§ Exercise inputs:
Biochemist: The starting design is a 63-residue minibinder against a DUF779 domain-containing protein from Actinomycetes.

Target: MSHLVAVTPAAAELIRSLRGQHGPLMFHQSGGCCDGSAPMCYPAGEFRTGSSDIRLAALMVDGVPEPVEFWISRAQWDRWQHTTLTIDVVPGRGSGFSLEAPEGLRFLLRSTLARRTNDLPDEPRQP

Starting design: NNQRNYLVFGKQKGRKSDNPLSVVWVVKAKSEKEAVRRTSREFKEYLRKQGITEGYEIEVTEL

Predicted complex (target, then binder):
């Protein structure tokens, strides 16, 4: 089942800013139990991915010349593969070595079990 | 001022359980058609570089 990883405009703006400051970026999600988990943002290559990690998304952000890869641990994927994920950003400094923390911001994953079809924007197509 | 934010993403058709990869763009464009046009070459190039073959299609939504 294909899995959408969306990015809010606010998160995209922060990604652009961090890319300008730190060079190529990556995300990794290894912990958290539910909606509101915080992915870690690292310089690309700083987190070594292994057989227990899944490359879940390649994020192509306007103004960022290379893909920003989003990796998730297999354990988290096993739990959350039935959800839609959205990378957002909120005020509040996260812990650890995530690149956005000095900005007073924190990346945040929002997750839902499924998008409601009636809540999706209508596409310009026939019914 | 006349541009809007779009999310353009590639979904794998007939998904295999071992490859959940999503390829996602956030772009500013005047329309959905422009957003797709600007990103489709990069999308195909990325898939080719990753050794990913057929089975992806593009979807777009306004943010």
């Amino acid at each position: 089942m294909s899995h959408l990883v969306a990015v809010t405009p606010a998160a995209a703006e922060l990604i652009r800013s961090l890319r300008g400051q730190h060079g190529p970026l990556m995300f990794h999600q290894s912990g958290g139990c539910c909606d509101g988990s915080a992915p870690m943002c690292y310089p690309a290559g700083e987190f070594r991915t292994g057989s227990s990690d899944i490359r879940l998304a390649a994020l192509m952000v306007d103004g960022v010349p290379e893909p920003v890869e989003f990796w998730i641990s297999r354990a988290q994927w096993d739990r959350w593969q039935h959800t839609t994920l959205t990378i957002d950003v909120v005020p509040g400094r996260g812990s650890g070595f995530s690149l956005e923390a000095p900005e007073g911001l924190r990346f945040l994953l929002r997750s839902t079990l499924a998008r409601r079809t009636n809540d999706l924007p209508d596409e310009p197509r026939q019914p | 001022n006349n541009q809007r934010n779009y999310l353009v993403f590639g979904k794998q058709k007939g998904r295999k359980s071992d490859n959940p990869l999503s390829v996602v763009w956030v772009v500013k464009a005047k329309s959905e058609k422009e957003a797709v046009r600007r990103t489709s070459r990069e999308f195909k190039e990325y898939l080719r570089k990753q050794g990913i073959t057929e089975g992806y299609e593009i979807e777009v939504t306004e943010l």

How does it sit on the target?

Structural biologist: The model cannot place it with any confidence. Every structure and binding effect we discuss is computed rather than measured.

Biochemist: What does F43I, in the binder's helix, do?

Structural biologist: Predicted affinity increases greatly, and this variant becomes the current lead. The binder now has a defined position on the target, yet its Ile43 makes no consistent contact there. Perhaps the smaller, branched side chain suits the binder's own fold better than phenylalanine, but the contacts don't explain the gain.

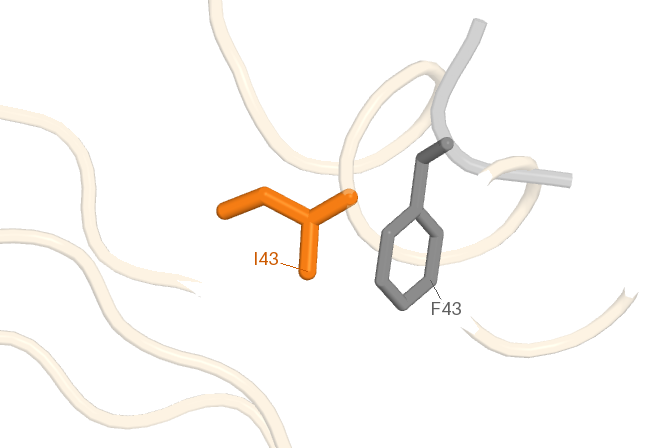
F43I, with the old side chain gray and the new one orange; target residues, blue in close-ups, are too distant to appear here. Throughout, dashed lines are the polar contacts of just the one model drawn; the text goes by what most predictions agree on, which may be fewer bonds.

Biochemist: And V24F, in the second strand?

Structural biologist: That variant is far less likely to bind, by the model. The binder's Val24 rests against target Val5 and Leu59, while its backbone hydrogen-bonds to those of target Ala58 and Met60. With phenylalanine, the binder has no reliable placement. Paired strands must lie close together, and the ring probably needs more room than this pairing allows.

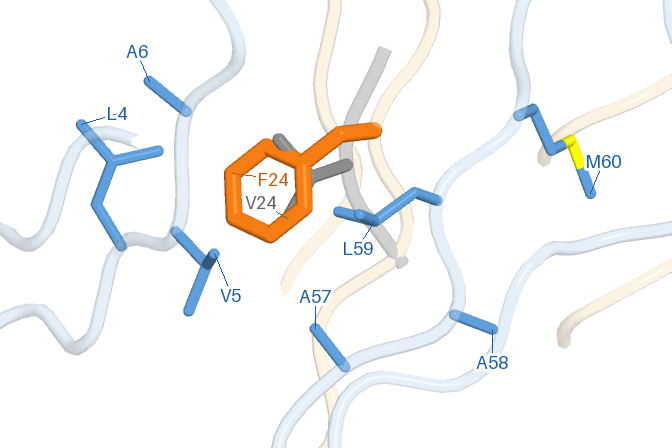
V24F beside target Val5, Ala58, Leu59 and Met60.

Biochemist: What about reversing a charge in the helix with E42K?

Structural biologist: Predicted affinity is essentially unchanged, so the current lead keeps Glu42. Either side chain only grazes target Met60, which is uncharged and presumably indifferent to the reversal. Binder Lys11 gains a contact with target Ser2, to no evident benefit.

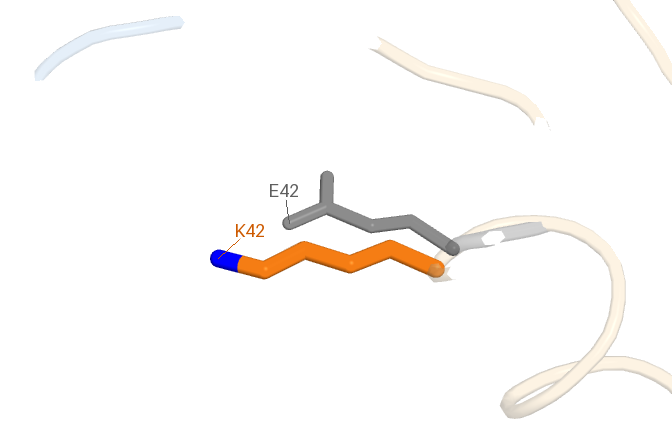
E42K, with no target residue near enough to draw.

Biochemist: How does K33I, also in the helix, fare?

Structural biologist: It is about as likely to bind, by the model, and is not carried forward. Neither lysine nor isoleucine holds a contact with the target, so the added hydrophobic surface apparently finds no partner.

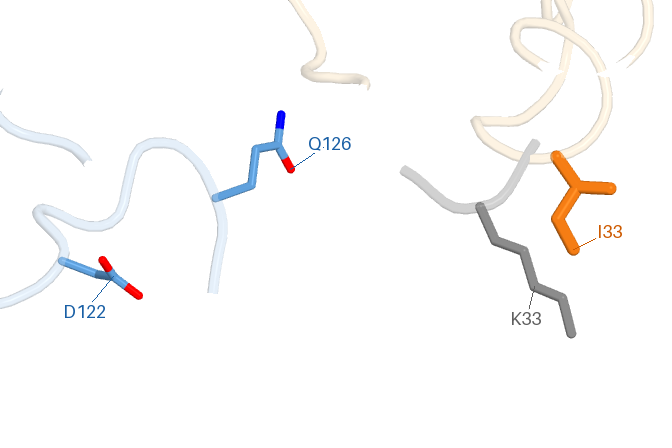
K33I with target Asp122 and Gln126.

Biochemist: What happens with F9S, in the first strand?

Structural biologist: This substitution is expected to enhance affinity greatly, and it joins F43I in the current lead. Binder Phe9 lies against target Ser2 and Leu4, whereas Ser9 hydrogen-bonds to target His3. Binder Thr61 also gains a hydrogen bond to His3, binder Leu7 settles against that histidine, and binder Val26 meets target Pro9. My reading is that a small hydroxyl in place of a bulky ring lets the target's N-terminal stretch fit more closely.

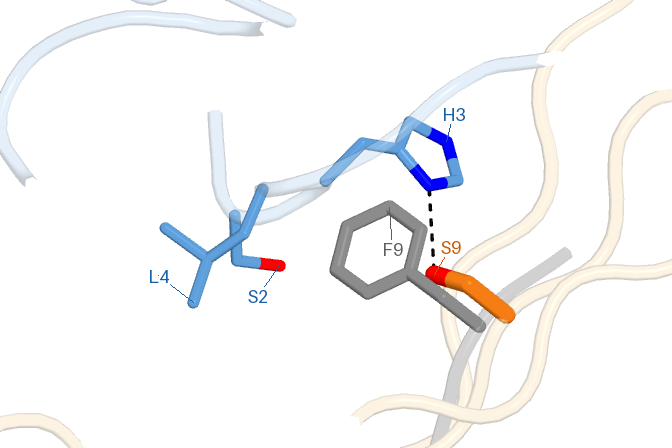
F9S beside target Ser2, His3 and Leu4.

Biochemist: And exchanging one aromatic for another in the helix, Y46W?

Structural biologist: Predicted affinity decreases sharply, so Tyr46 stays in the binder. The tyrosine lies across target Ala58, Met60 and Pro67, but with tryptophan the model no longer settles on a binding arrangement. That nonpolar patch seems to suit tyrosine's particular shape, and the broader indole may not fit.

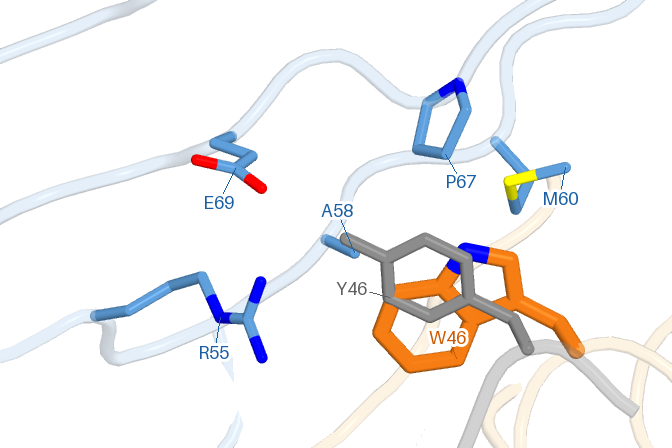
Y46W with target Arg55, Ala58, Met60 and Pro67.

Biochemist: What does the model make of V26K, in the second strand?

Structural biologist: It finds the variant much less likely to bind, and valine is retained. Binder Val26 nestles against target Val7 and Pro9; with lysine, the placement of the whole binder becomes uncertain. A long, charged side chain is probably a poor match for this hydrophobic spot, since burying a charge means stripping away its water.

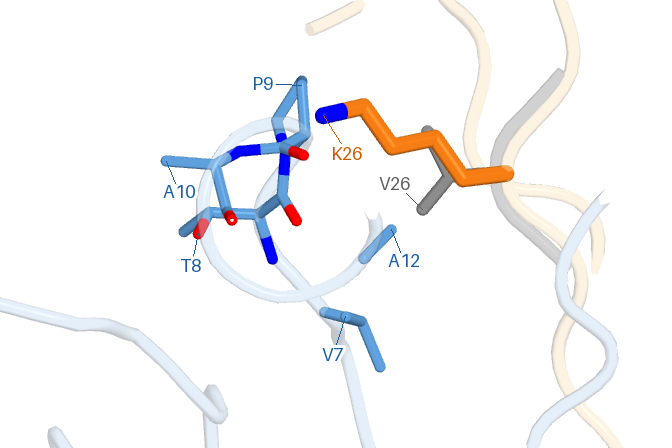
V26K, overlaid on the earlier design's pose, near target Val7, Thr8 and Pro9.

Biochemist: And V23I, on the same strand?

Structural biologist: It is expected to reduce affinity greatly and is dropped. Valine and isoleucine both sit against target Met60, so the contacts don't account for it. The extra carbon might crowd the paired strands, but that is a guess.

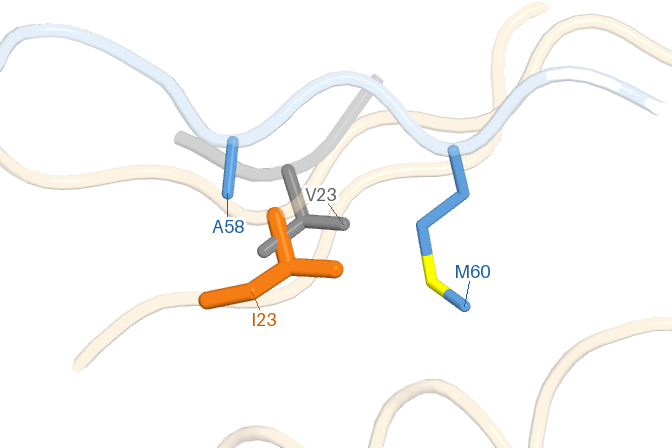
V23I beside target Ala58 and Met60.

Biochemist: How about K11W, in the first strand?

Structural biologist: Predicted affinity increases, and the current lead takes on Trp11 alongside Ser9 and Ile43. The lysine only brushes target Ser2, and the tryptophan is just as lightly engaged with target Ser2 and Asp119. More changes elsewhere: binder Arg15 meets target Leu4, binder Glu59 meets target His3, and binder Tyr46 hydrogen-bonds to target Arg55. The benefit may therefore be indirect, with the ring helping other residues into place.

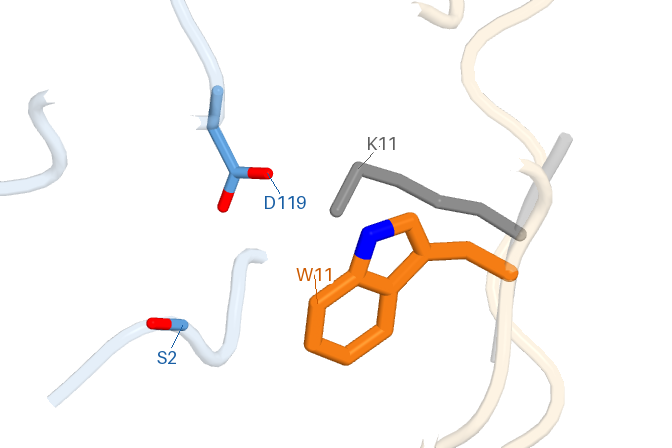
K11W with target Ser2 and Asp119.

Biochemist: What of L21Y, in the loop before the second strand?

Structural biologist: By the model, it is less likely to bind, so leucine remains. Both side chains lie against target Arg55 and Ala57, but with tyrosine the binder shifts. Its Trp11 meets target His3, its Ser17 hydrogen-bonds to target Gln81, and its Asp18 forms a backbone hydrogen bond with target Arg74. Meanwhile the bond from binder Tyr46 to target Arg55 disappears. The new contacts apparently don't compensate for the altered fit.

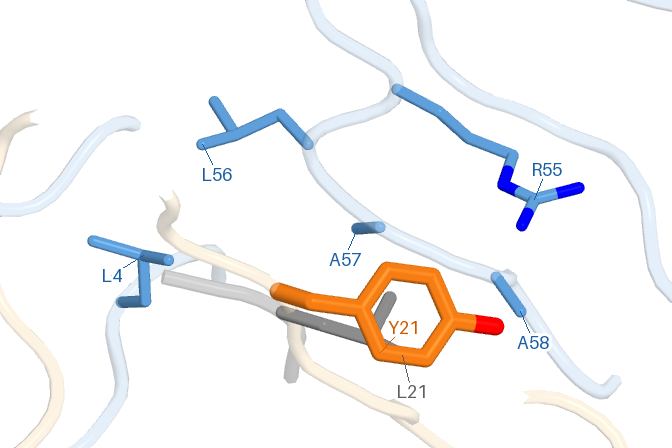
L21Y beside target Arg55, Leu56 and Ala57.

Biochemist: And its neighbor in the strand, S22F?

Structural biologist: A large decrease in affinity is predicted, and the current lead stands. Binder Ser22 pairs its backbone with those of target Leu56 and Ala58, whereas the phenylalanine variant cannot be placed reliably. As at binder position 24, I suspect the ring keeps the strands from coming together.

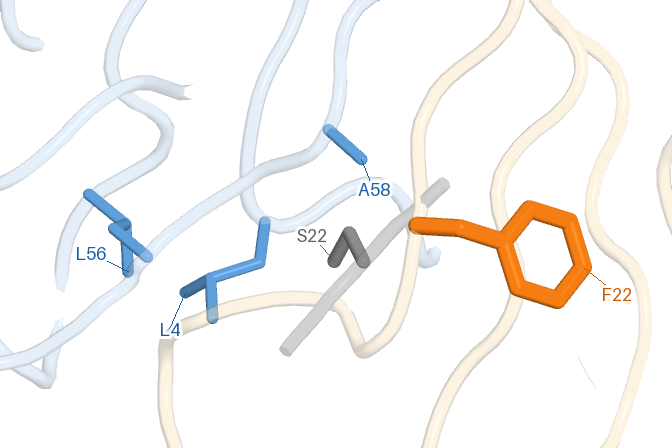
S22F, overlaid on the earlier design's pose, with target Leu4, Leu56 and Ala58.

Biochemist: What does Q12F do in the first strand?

§ Problem description: If a record above contains a picture, leave the picture out and transcribe everything else exactly.

§ Answer section:
Biochemist: The starting design is a 63-residue minibinder against a DUF779 domain-containing protein from Actinomycetes.

Target: MSHLVAVTPAAAELIRSLRGQHGPLMFHQSGGCCDGSAPMCYPAGEFRTGSSDIRLAALMVDGVPEPVEFWISRAQWDRWQHTTLTIDVVPGRGSGFSLEAPEGLRFLLRSTLARRTNDLPDEPRQP

Starting design: NNQRNYLVFGKQKGRKSDNPLSVVWVVKAKSEKEAVRRTSREFKEYLRKQGITEGYEIEVTEL

Predicted complex (target, then binder):
């Protein structure tokens, strides 16, 4: 089942800013139990991915010349593969070595079990 | 001022359980058609570089 990883405009703006400051970026999600988990943002290559990690998304952000890869641990994927994920950003400094923390911001994953079809924007197509 | 934010993403058709990869763009464009046009070459190039073959299609939504 294909899995959408969306990015809010606010998160995209922060990604652009961090890319300008730190060079190529990556995300990794290894912990958290539910909606509101915080992915870690690292310089690309700083987190070594292994057989227990899944490359879940390649994020192509306007103004960022290379893909920003989003990796998730297999354990988290096993739990959350039935959800839609959205990378957002909120005020509040996260812990650890995530690149956005000095900005007073924190990346945040929002997750839902499924998008409601009636809540999706209508596409310009026939019914 | 006349541009809007779009999310353009590639979904794998007939998904295999071992490859959940999503390829996602956030772009500013005047329309959905422009957003797709600007990103489709990069999308195909990325898939080719990753050794990913057929089975992806593009979807777009306004943010």
């Amino acid at each position: 089942m294909s899995h959408l990883v969306a990015v809010t405009p606010a998160a995209a703006e922060l990604i652009r800013s961090l890319r300008g400051q730190h060079g190529p970026l990556m995300f990794h999600q290894s912990g958290g139990c539910c909606d509101g988990s915080a992915p870690m943002c690292y310089p690309a290559g700083e987190f070594r991915t292994g057989s227990s990690d899944i490359r879940l998304a390649a994020l192509m952000v306007d103004g960022v010349p290379e893909p920003v890869e989003f990796w998730i641990s297999r354990a988290q994927w096993d739990r959350w593969q039935h959800t839609t994920l959205t990378i957002d950003v909120v005020p509040g400094r996260g812990s650890g070595f995530s690149l956005e923390a000095p900005e007073g911001l924190r990346f945040l994953l929002r997750s839902t079990l499924a998008r409601r079809t009636n809540d999706l924007p209508d596409e310009p197509r026939q019914p | 001022n006349n541009q809007r934010n779009y999310l353009v993403f590639g979904k794998q058709k007939g998904r295999k359980s071992d490859n959940p990869l999503s390829v996602v763009w956030v772009v500013k464009a005047k329309s959905e058609k422009e957003a797709v046009r600007r990103t489709s070459r990069e999308f195909k190039e990325y898939l080719r570089k990753q050794g990913i073959t057929e089975g992806y299609e593009i979807e777009v939504t306004e943010l």

How does it sit on the target?

Structural biologist: The model cannot place it with any confidence. Every structure and binding effect we discuss is computed rather than measured.

Biochemist: What does F43I, in the binder's helix, do?

Structural biologist: Predicted affinity increases greatly, and this variant becomes the current lead. The binder now has a defined position on the target, yet its Ile43 makes no consistent contact there. Perhaps the smaller, branched side chain suits the binder's own fold better than phenylalanine, but the contacts don't explain the gain.

F43I, with the old side chain gray and the new one orange; target residues, blue in close-ups, are too distant to appear here. Throughout, dashed lines are the polar contacts of just the one model drawn; the text goes by what most predictions agree on, which may be fewer bonds.

Biochemist: And V24F, in the second strand?

Structural biologist: That variant is far less likely to bind, by the model. The binder's Val24 rests against target Val5 and Leu59, while its backbone hydrogen-bonds to those of target Ala58 and Met60. With phenylalanine, the binder has no reliable placement. Paired strands must lie close together, and the ring probably needs more room than this pairing allows.

V24F beside target Val5, Ala58, Leu59 and Met60.

Biochemist: What about reversing a charge in the helix with E42K?

Structural biologist: Predicted affinity is essentially unchanged, so the current lead keeps Glu42. Either side chain only grazes target Met60, which is uncharged and presumably indifferent to the reversal. Binder Lys11 gains a contact with target Ser2, to no evident benefit.

E42K, with no target residue near enough to draw.

Biochemist: How does K33I, also in the helix, fare?

Structural biologist: It is about as likely to bind, by the model, and is not carried forward. Neither lysine nor isoleucine holds a contact with the target, so the added hydrophobic surface apparently finds no partner.

K33I with target Asp122 and Gln126.

Biochemist: What happens with F9S, in the first strand?

Structural biologist: This substitution is expected to enhance affinity greatly, and it joins F43I in the current lead. Binder Phe9 lies against target Ser2 and Leu4, whereas Ser9 hydrogen-bonds to target His3. Binder Thr61 also gains a hydrogen bond to His3, binder Leu7 settles against that histidine, and binder Val26 meets target Pro9. My reading is that a small hydroxyl in place of a bulky ring lets the target's N-terminal stretch fit more closely.

F9S beside target Ser2, His3 and Leu4.

Biochemist: And exchanging one aromatic for another in the helix, Y46W?

Structural biologist: Predicted affinity decreases sharply, so Tyr46 stays in the binder. The tyrosine lies across target Ala58, Met60 and Pro67, but with tryptophan the model no longer settles on a binding arrangement. That nonpolar patch seems to suit tyrosine's particular shape, and the broader indole may not fit.

Y46W with target Arg55, Ala58, Met60 and Pro67.

Biochemist: What does the model make of V26K, in the second strand?

Structural biologist: It finds the variant much less likely to bind, and valine is retained. Binder Val26 nestles against target Val7 and Pro9; with lysine, the placement of the whole binder becomes uncertain. A long, charged side chain is probably a poor match for this hydrophobic spot, since burying a charge means stripping away its water.

V26K, overlaid on the earlier design's pose, near target Val7, Thr8 and Pro9.

Biochemist: And V23I, on the same strand?

Structural biologist: It is expected to reduce affinity greatly and is dropped. Valine and isoleucine both sit against target Met60, so the contacts don't account for it. The extra carbon might crowd the paired strands, but that is a guess.

V23I beside target Ala58 and Met60.

Biochemist: How about K11W, in the first strand?

Structural biologist: Predicted affinity increases, and the current lead takes on Trp11 alongside Ser9 and Ile43. The lysine only brushes target Ser2, and the tryptophan is just as lightly engaged with target Ser2 and Asp119. More changes elsewhere: binder Arg15 meets target Leu4, binder Glu59 meets target His3, and binder Tyr46 hydrogen-bonds to target Arg55. The benefit may therefore be indirect, with the ring helping other residues into place.

K11W with target Ser2 and Asp119.

Biochemist: What of L21Y, in the loop before the second strand?

Structural biologist: By the model, it is less likely to bind, so leucine remains. Both side chains lie against target Arg55 and Ala57, but with tyrosine the binder shifts. Its Trp11 meets target His3, its Ser17 hydrogen-bonds to target Gln81, and its Asp18 forms a backbone hydrogen bond with target Arg74. Meanwhile the bond from binder Tyr46 to target Arg55 disappears. The new contacts apparently don't compensate for the altered fit.

L21Y beside target Arg55, Leu56 and Ala57.

Biochemist: And its neighbor in the strand, S22F?

Structural biologist: A large decrease in affinity is predicted, and the current lead stands. Binder Ser22 pairs its backbone with those of target Leu56 and Ala58, whereas the phenylalanine variant cannot be placed reliably. As at binder position 24, I suspect the ring keeps the strands from coming together.

S22F, overlaid on the earlier design's pose, with target Leu4, Leu56 and Ala58.

Biochemist: What does Q12F do in the first strand?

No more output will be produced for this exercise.